农村盲流流的生存状态和解决路径初探另类盲流的生存状态和解决路径初探
——邱兴华、张青华灭门案的思考
周晋
在任何一个国度,连环杀人或杀害多人的命案,都会引起社会恐慌和法制秩序的颤动。我国亦然,发生在社会转型时期的多起恶性杀人案,如马加爵案、王斌余案、邱兴华案、张青华案、贵州某县长被灭门案等案件,都给扼腕叹息的公众留下了挥之不去的血色记忆。
2006年7月,邱兴华杀人轰动全国,如今一年过去了,邱兴华早已得到了法律应有的惩处,然而就在人们对一年前的残忍和血腥逐渐淡忘的时候,又是在石泉县,又一名壮年农民张兴华挥动利斧,连砍11人?? 陕西省安康市石泉县杀人案再次成为人们关注的焦点。
这两起发生在同一地域的杀人案,有着惊人的相似:
第一:生活在社会的最底层,家境贫寒,长期不同程度遭受社会冷遇、歧视,有强烈报复心理;
第二:案件诱因都是夫妻感情不和;
第三:杀人者均手段极其残忍;
第四:被害人中除一人为凶手仇人或利益冲突人外,均为多名无辜村民。
首先我们来看邱兴华的人生轨迹:初中毕业,生长在一个“耕读传家”的家庭,,柴油机修得好,还学会了雕刻印章,当地人公认“有小聪明”。应该说,像邱兴华这样年纪的人,有初中文化,又会几样手艺,在农村绝对是个“人才”,生活应该不成问题。但是,1999年,他的人生却发生了转折,为了逃避3000元的计划生育罚款,他举家搬迁。在后来7年时间里,他们换了5个居住地,越搬越远。从此成了一个标准的“农村盲流”。

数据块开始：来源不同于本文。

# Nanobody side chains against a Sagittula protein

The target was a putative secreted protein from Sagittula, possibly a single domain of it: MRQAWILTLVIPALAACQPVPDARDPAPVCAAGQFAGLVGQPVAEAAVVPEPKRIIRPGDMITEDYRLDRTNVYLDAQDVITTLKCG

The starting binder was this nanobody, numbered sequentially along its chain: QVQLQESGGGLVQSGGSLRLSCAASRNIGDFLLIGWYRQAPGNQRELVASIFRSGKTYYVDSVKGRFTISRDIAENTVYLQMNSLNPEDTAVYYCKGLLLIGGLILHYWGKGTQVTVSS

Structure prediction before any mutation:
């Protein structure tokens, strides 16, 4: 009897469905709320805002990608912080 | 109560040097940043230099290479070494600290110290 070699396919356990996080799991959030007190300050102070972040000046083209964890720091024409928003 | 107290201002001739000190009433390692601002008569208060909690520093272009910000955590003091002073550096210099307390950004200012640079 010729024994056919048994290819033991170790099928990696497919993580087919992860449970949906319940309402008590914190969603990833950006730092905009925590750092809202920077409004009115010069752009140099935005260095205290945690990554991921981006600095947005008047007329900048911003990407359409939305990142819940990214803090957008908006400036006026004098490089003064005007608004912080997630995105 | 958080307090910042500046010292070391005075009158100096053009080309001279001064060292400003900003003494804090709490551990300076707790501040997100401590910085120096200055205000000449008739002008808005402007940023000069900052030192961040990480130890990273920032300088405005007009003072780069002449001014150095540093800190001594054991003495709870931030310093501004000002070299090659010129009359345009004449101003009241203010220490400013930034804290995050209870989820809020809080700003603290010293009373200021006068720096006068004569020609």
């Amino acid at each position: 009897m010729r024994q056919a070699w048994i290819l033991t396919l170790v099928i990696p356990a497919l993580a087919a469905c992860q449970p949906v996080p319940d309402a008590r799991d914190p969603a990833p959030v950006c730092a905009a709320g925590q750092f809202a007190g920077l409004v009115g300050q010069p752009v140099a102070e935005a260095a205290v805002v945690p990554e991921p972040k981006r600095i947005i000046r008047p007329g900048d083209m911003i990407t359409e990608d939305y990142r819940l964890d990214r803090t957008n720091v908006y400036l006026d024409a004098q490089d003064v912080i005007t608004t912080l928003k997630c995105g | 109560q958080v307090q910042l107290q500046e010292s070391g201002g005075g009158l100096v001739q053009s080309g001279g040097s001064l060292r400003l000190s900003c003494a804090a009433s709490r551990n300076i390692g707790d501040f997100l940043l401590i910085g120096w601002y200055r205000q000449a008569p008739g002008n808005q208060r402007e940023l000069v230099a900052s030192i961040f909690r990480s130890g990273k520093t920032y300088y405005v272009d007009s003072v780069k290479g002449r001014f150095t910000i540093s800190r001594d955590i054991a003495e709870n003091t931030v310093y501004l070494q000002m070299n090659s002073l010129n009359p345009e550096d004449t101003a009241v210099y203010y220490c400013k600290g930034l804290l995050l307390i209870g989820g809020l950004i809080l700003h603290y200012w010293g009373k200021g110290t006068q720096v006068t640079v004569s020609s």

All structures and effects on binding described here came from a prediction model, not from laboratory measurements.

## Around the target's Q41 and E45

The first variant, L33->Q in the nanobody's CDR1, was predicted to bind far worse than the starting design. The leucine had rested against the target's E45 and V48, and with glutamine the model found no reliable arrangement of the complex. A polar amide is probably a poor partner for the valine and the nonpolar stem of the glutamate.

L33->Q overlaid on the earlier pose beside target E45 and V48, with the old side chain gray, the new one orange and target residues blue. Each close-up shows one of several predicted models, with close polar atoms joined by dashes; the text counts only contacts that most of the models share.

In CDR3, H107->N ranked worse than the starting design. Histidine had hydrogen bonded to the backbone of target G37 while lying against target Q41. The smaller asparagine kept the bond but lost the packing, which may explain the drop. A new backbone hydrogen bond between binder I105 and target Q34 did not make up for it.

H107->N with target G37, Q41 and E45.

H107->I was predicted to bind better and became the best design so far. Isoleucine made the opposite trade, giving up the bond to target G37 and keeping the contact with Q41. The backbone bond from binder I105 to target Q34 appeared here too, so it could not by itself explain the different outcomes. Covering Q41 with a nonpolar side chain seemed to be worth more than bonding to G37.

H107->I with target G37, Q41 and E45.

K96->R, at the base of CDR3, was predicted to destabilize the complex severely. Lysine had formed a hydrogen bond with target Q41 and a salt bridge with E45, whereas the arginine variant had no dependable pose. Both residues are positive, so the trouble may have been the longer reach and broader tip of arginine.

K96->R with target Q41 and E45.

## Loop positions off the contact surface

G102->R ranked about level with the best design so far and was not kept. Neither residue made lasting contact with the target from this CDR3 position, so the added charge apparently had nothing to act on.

传统意义上,“盲流”是指从农村进入城市后无固定工作,无固定住所、无可靠生活来源的那部分人。但是,我们不能忽略,事实上这种“盲流”不仅存在城市里面,农村里也存在。我认为,“农村盲流”可以分两种:一种是被动型的,就是像邱兴华、张青华那样由于各种原因离开出生地,失去土地的农民,或者是由于生理残缺等原因,丧失劳动能力的人;另外一种是主动型的,这种人游手好闲、不务正业,在农村里面非法生存。不管是哪一种,他们共同的特点是:脱离了土地、脱离了农民传统的生活方式,游离在农村的边缘。他们和城市盲流一样,普遍生活在社会的最底层,生活压力大,容易受到人们的歧视,也容易对社会产生一种怨恨,总认为社会对自己不公,他们的心理也容易变得敏感和脆弱。

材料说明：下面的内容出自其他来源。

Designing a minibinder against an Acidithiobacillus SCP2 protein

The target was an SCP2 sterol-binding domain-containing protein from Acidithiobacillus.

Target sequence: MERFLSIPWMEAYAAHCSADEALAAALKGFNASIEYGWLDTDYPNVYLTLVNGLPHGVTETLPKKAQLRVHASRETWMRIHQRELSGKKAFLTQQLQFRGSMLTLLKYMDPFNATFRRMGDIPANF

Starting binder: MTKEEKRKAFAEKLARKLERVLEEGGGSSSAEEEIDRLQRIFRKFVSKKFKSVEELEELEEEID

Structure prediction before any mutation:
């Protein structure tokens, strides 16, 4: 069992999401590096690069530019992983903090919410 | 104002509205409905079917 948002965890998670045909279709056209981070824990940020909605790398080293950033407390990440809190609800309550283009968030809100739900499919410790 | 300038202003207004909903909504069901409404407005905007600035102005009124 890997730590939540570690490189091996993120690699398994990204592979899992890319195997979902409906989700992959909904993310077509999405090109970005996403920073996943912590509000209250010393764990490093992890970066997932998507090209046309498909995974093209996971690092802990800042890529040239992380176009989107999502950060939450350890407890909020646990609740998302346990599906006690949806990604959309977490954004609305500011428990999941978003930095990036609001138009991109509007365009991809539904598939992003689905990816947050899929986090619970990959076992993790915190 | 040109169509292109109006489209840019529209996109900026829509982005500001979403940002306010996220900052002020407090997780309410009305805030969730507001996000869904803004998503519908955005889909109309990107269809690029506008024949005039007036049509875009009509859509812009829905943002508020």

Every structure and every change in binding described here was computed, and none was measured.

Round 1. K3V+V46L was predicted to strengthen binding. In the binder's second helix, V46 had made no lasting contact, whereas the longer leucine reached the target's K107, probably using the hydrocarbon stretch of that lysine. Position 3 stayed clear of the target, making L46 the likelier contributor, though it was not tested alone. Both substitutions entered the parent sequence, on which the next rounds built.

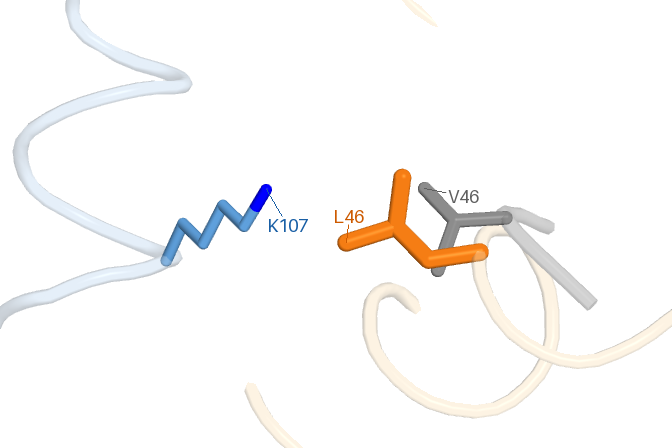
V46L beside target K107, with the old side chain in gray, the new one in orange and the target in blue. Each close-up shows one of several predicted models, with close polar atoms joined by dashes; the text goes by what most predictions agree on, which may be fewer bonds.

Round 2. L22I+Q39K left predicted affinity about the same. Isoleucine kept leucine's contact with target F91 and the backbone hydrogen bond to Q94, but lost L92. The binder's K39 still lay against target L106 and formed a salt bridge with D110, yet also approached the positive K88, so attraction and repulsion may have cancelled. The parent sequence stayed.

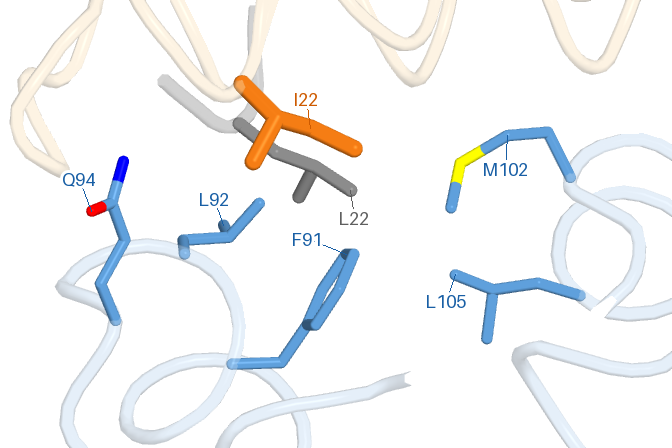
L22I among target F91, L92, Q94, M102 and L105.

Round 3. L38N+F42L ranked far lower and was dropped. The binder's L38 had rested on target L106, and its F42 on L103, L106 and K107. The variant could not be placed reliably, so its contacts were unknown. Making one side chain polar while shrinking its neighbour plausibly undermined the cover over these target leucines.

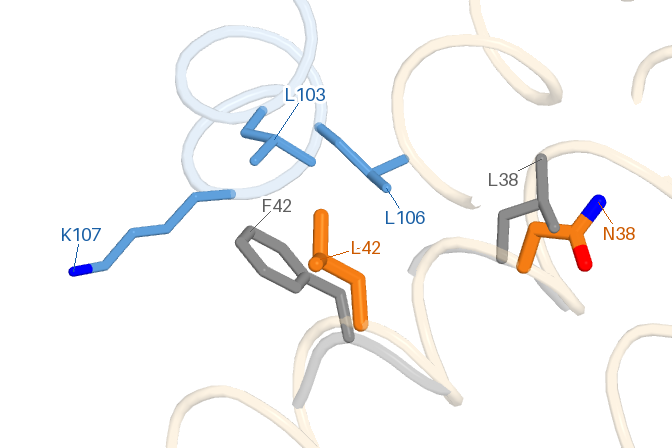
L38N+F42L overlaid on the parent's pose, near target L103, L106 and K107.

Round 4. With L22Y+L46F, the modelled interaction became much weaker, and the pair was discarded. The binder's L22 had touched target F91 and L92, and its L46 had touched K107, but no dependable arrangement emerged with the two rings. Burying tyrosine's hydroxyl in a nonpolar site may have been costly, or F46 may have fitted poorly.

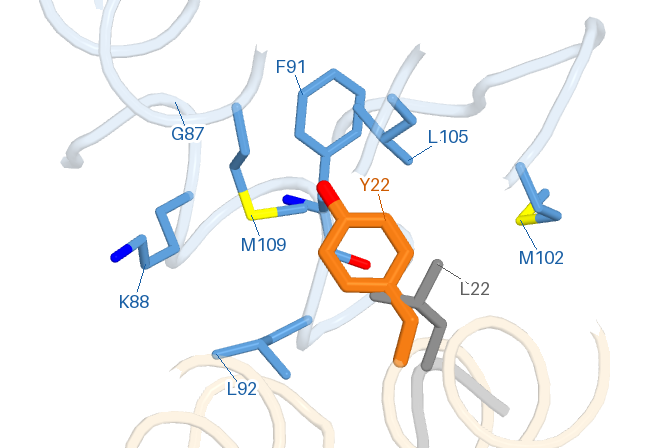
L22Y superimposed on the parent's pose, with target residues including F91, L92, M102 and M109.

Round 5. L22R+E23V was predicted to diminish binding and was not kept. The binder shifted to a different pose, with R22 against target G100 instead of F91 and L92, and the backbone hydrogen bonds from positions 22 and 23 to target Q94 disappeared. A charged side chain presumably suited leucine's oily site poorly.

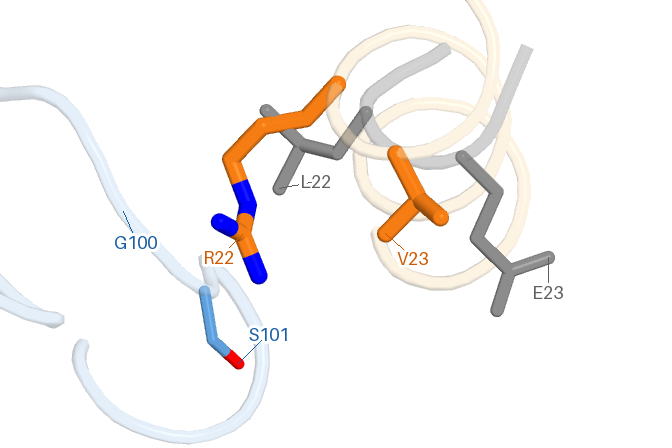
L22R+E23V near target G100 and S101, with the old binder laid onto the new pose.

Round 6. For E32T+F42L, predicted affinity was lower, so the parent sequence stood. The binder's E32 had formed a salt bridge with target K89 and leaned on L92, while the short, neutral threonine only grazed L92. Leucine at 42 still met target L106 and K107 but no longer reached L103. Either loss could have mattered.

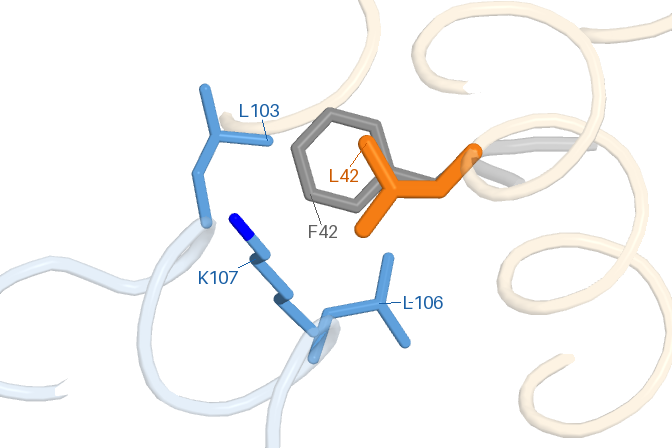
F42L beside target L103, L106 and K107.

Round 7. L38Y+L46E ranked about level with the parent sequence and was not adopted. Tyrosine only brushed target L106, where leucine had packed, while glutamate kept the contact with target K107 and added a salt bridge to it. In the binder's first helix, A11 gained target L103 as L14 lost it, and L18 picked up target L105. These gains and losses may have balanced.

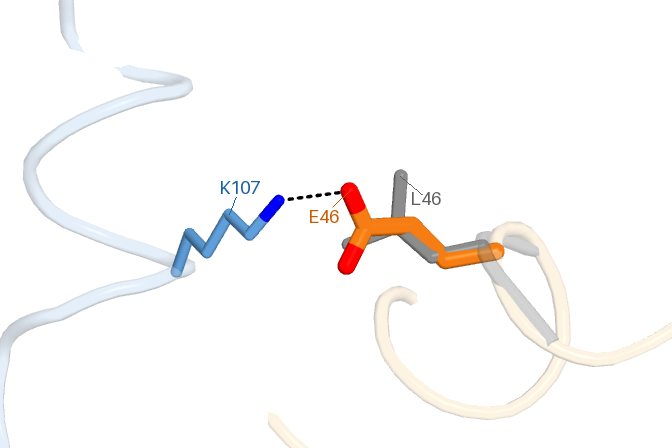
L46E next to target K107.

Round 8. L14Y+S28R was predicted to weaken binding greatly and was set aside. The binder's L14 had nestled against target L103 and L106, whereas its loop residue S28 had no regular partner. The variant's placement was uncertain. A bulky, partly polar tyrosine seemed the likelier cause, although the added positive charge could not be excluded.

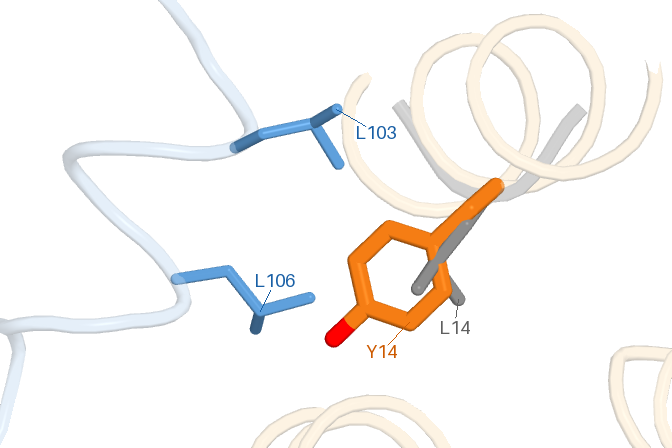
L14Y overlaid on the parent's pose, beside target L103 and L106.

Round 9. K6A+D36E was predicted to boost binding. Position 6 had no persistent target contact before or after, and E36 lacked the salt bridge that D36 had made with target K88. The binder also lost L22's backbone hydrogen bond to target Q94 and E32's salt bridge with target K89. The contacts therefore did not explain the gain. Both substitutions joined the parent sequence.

邱兴华、张青华就是这样一类“农村盲流”。长期遭受社会冷遇、歧视,甚至被亲戚侮辱,他们心理日趋扭曲,怨恨扩大到整个社会。使邱被捕后接受记者采访后,说了这样一件事:和妻子结婚不久,妻子的几个兄弟来到邱家,把家里仅有的两只鸡捉住,当着邱的面,把其中一只鸡的脖子扭断,说:“今天我们要吃鸡肉!??”。在躲避的7年中,他打过鱼、养过蚕、挖过草药,还分包过高速公路搬运土方工程,不可说他不努力。但现实让他很沮丧,在颠沛流离中他到处碰壁,生活仍不见起色。这个时候,邱兴华选择了迷信,他想求助于“祖先的保佑”,又与道观发生了冲突,此时的邱兴华已经完全崩溃,心理完全扭曲变态,于是产生了疯狂的杀人的想法。不仅连杀10人,甚至将人的心脏炒熟,被捕后仍称没有杀够,这些举动足以说明他对周围的人,对社会的怨恨达到了怎样的一种程度。

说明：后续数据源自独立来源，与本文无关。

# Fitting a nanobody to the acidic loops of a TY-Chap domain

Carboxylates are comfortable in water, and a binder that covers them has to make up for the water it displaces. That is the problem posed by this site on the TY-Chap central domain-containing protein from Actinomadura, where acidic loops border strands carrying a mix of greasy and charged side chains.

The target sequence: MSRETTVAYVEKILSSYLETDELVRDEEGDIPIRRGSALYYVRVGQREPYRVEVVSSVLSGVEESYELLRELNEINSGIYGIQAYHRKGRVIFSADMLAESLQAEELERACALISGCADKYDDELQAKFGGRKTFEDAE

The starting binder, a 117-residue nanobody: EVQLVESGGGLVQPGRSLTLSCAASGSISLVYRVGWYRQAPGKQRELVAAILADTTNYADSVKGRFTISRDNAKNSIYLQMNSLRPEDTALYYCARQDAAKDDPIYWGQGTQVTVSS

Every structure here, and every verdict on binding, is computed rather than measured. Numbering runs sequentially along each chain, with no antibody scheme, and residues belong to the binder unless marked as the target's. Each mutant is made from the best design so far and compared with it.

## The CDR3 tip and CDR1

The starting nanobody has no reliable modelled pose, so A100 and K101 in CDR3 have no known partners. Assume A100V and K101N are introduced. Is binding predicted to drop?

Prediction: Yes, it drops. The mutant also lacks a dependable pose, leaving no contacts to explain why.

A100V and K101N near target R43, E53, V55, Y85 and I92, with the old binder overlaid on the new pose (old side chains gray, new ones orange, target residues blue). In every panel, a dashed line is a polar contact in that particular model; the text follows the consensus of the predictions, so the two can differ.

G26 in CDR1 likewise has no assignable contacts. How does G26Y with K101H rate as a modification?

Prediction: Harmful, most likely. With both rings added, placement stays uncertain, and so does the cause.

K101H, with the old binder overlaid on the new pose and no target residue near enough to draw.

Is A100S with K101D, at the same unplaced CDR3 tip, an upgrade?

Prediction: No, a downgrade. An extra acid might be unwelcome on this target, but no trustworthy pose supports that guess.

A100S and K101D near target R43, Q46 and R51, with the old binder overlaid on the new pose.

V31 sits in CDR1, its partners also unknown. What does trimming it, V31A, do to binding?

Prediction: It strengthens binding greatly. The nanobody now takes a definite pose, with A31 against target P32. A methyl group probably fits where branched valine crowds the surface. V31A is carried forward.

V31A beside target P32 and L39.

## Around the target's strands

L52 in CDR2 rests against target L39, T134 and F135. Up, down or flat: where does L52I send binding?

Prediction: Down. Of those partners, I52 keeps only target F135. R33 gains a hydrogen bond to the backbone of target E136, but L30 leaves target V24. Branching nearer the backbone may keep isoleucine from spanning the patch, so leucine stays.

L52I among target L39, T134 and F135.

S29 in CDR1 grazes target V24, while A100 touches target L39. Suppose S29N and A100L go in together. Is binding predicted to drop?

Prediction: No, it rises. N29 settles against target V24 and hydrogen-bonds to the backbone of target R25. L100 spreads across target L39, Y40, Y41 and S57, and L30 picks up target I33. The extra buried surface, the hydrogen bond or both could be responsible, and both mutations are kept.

让我们再来看看张青华的生活轨迹:30岁的张青华在山西一煤窑打工长达十几年,5年前回家时与本村的少女袁世丹私奔,后生育一女孩,现已3岁。起初两人关系尚好,后来夫妻感情逐渐疏远,最后干脆分别去山西和浙江打工。
被害人是在案发前(2007年8月初)从浙江打工回家,听说妻子回家,张青华为了处理夫妻关系和孩子的问题也赶回老家。
因夫妻长期分居两地,情感缺失,袁世丹觉得日子过不下去了,想和丈夫分手并领走孩子,张不愿意,在家的一段时间二人总是争吵。张外出挖煤十多年,家里还是3间土坯房,没挣到多少钱;袁世丹在浙江打工挣了些钱,穿着时尚,出手大方。人们对阔绰的妻子的奉迎、羡慕,对他则是轻视和不屑。妻子的冷淡和夫妻间一次次的争吵,邻里间的冷眼最终使张青华产生了强烈的失衡感和报复欲。终于,在一次亲友调解的酒席中,夫妻间矛盾再次激化,使张青华变成了疯狂的杀人“恶魔”。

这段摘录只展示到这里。